Persicaria bungeana

Scientific classification
- Kingdom: Plantae
- Clade: Tracheophytes
- Clade: Angiosperms
- Clade: Eudicots
- Order: Caryophyllales
- Family: Polygonaceae
- Genus: Persicaria
- Species: P. bungeana
- Binomial name: Persicaria bungeana (Turcz.) Nakai

= Persicaria bungeana =

- Authority: (Turcz.) Nakai

Species of plant

Persicaria bungeana is a herbaceous annual, flowering plant species in the family Polygonaceae. Commonly known as prickly smartweed or Bunge's smartweed, it is a weed found in soybean fields of the Mid-Western United States of America.

== Description ==
Prickly smartweed is a small, herbaceous plant which ranges in 0.3-0.8 meters tall. It contains a pale green with red tint perianth on its uninterrupted inflorescences. The blades are lancelet to narrow elliptic, ranging from 0.05-0.125 meters in length and 0.015-0.035 in width. There are eight (8) stamen with two (2) styles and pink anthers.

== Distribution ==
Persicaria bungeana originates in China, Japan, Manchuria, and Korea.
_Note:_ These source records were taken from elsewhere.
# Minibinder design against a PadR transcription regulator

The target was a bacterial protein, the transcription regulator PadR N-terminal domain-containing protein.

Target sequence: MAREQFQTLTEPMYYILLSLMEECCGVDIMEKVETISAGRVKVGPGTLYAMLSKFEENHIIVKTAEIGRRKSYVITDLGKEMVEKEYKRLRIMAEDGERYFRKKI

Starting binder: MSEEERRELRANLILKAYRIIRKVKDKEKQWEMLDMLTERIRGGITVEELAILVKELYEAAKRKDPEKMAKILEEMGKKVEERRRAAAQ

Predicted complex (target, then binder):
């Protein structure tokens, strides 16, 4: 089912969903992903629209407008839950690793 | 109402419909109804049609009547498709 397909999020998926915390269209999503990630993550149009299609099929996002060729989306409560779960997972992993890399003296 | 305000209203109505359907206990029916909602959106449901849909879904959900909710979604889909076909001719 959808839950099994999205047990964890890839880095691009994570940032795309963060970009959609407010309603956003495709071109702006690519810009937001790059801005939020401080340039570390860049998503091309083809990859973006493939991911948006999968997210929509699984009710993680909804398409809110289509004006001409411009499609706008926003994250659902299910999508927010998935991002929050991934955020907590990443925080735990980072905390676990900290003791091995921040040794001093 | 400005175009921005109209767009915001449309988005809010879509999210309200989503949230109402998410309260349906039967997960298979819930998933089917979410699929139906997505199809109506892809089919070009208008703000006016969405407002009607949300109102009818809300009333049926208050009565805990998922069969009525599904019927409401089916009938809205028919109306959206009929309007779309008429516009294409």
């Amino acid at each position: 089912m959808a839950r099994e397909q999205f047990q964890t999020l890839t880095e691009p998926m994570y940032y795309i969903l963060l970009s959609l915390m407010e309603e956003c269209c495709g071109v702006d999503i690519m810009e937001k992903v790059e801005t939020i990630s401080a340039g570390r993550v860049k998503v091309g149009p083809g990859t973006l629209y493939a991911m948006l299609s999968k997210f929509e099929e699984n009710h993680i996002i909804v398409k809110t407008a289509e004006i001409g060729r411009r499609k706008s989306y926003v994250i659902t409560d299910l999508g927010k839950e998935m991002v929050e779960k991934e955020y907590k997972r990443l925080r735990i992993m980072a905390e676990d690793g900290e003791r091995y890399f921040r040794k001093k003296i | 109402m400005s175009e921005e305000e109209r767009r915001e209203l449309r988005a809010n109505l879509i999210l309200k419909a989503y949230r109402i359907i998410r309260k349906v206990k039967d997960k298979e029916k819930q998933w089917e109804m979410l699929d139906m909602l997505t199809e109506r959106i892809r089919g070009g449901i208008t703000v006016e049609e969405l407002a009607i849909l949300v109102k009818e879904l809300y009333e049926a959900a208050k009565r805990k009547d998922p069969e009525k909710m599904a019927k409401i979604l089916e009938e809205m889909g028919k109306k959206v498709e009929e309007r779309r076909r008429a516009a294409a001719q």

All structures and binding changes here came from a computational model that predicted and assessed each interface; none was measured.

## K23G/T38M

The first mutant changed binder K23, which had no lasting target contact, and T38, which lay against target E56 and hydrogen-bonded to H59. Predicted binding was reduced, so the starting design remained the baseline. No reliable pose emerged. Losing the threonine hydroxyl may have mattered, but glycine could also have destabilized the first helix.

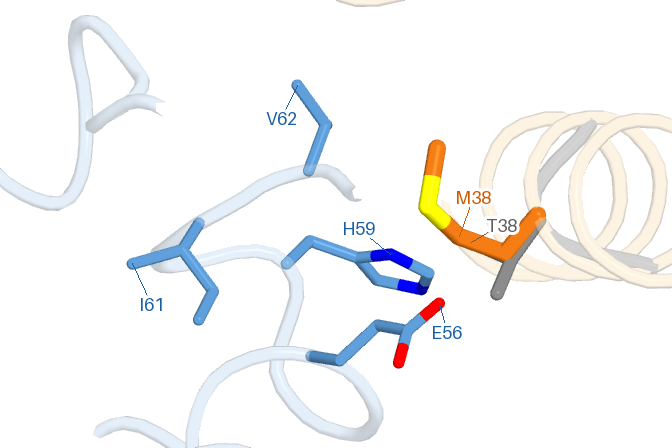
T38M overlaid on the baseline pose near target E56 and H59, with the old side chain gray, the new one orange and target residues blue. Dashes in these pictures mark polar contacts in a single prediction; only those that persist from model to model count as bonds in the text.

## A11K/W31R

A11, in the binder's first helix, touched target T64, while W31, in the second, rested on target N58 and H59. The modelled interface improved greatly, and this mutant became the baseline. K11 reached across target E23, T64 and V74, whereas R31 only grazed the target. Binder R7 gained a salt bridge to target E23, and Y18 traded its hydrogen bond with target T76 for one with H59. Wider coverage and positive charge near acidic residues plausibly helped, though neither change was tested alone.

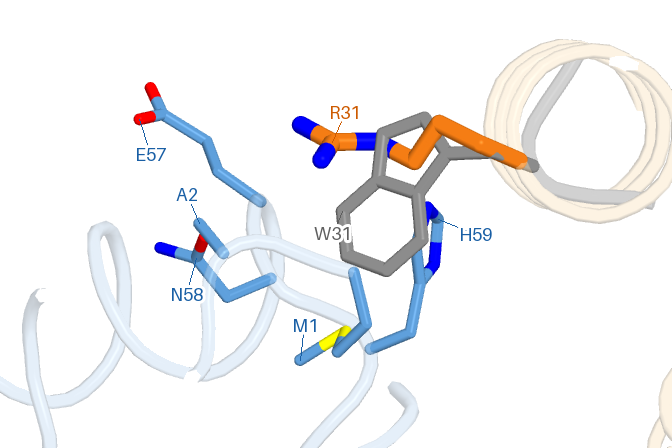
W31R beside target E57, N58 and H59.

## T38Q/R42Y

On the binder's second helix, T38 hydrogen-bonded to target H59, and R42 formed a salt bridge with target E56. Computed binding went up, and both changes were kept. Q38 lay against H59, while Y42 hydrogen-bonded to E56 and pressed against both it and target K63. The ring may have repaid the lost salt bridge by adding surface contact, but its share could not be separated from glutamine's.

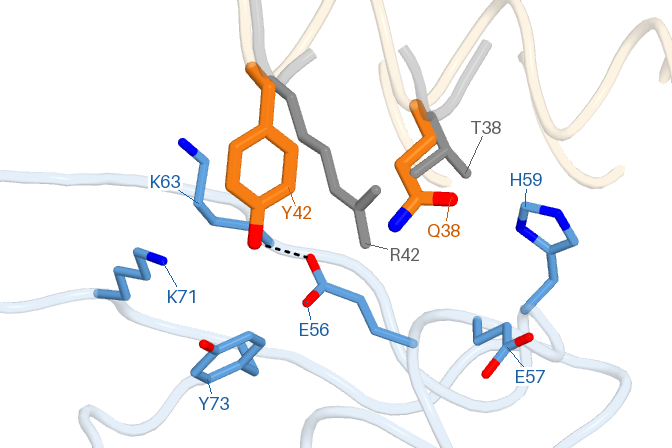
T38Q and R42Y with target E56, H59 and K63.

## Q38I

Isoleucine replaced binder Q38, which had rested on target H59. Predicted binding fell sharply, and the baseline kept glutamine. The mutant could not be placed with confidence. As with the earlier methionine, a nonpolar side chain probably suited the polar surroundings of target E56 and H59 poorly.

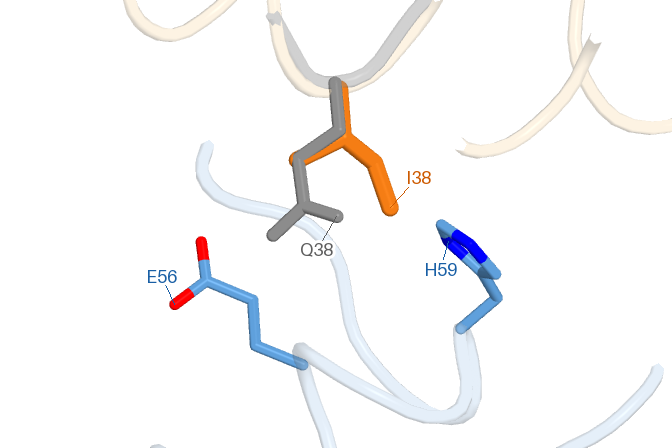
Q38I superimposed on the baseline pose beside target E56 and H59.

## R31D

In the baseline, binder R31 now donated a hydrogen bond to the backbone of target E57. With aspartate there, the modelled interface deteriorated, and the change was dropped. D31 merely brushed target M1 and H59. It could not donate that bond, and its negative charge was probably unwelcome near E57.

It is an introduced species of cultivated fields in Illinois, Minnesota, and Iowa.

== Uses ==
Prickly smartweed is found as a weed in soybean fields of Illinois, Minnesota, and Iowa. It is reported as an invasive species of the United States, but it is unknown when the species was introduced to the United States. Recently, it has been reported as an invasive species in Aitkin and Blue Earth Counties of Missouri.

== Disparities ==
Persicaria bungeana was first identified by Nikolai Turczaninow and further identified by Takenoshin Nakai in 1922. By this credit, Persicaria bungeana is an annual herb. However, Polygonum bungeana was credited first as a perennial herb by Nikolai Turczaninow in 1840. The difference in flowering identifies the difference between the two species. However, the two species are synonymous which is why there is a difference in their common names--Prickly smartweed and Bunge's smartweed. Bunge's smartweed refers to Turczaninow's original identification in 1840 while prickly smartweed is in reference to the accepted name of the species which was identified by Nakai.